Monday, December 26, 2005

2005

I have always been a traditional, sentimental person. I develop deep attachments to people, places, and things. This year, I've experienced loss in all of those areas. This year they tore down my high school. It being just down the road from my parents' house, I was able to watch as the auditorium was the first to go, the stage and closed-off balcony remaining exposed to the temper of the sky for a few days, then the west side of the school, then the east side. The classrooms where I once felt at home are no more. Also, this year I lost my grandfather, and after his death, the hog confinement was torn down and the little farmhouse where I lived until I was five was burnt to the ground along with the barn and the remaining buildings. The farmstead that has been in my family for decades, the home where my dad spent his first years and then where I and my brother learned to walk as well is now a burnt spot in the grass. My family no longer owns even that burnt spot in the grass. One of my favorite places in the entire world, where the yard rolls downward slightly, only to roll again into a hay meadow before bowling upward towards a windmill on a hill - I will probably never stand there again. And this fall, a strong storm tore through my parents' neighborhood, bringing down a huge, and I mean HUGE willow tree in my backyard. I promise you that I am not exaggerating when I say that willow tree was twice as big as any other willow tree I have ever seen in my life. It was a monster, and I loved that tree. My brother and I would literally swing from the branches when we were little - the trick was to get a decent amount of willow branches so that if one broke, the remaining branches would continue to swing. However, if you pulled too many branches together, your range of swinging was compromised. It provided shade, a backrest, and just a beautiful backdrop to the back yard. In my eyes, the tree's absence has turned our backyard from soft French Impressionism to stark Modernism.

You may wonder why I have spent more time talking about the things and structures I have lost rather than my grandfather.
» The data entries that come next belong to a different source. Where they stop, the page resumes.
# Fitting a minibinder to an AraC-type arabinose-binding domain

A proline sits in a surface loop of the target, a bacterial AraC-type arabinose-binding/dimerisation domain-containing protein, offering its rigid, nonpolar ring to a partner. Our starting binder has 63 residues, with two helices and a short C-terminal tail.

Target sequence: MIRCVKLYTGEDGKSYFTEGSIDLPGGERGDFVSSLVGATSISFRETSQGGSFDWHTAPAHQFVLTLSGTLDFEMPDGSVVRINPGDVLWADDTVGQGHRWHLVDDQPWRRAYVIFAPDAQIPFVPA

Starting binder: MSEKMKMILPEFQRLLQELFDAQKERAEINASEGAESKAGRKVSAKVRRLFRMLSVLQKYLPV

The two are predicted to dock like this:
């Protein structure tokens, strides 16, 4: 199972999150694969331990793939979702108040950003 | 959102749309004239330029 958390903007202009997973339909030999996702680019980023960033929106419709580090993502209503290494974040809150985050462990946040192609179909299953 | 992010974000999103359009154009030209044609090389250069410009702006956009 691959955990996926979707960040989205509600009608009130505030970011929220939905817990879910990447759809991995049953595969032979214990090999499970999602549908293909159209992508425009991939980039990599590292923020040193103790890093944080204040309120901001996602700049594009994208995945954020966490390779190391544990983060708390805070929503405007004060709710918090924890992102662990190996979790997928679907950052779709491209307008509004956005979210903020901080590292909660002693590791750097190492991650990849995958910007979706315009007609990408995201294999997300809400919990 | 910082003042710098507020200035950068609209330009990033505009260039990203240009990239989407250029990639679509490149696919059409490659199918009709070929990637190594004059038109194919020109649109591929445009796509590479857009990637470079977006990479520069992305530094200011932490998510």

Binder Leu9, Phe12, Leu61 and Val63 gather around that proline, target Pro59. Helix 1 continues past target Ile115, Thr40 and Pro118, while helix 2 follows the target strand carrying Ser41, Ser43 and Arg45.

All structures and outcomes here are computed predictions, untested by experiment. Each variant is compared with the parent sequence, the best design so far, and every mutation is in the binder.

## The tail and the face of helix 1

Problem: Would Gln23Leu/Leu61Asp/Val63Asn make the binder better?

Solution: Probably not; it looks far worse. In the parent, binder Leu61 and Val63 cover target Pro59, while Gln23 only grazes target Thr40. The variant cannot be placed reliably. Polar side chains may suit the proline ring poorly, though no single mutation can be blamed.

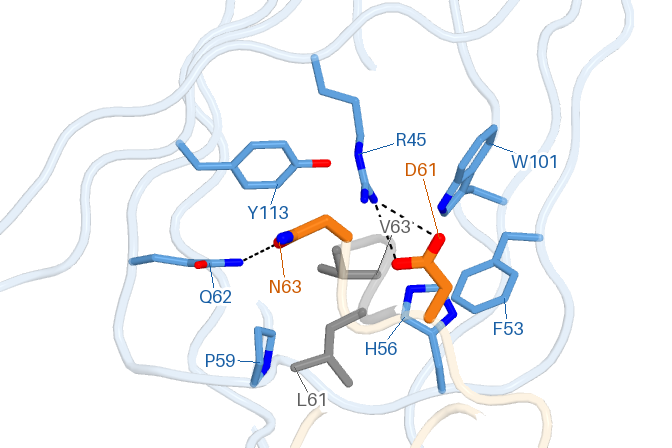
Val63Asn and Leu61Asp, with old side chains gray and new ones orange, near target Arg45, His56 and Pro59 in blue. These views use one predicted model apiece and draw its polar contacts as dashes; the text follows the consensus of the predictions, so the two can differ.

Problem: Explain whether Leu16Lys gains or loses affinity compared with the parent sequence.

I don't know. Yet, what I have experienced this year is the transient nature of everything on this earth. That which I have lost this year has been here since before I was born. I have never known my grandparents' place without my grandpa. I have never known my street without the high school; I have never known my backyard without the willow tree. I have never known not being able to go out to the North Farm whenever i wanted to. What I once treasured no longer exists in this world. I'm okay with that, but it does set my heart to longing. I long for a world where I will be able to embrace without loss. I long for a world that does not require us to guard our hearts from holding onto things too tightly. I long for a world where I do not outlive that which comforted me and steadied me and was refuge for me while growing up. I long for Heaven. I long for that day when everything will be made right. I long for His embrace, I long to hear Him say my name. What a glorious, completing moment that will be. I will hear Him say my name, and my past, present, and future will no longer be vessels of regret and anxiety. I will hear Him say my name.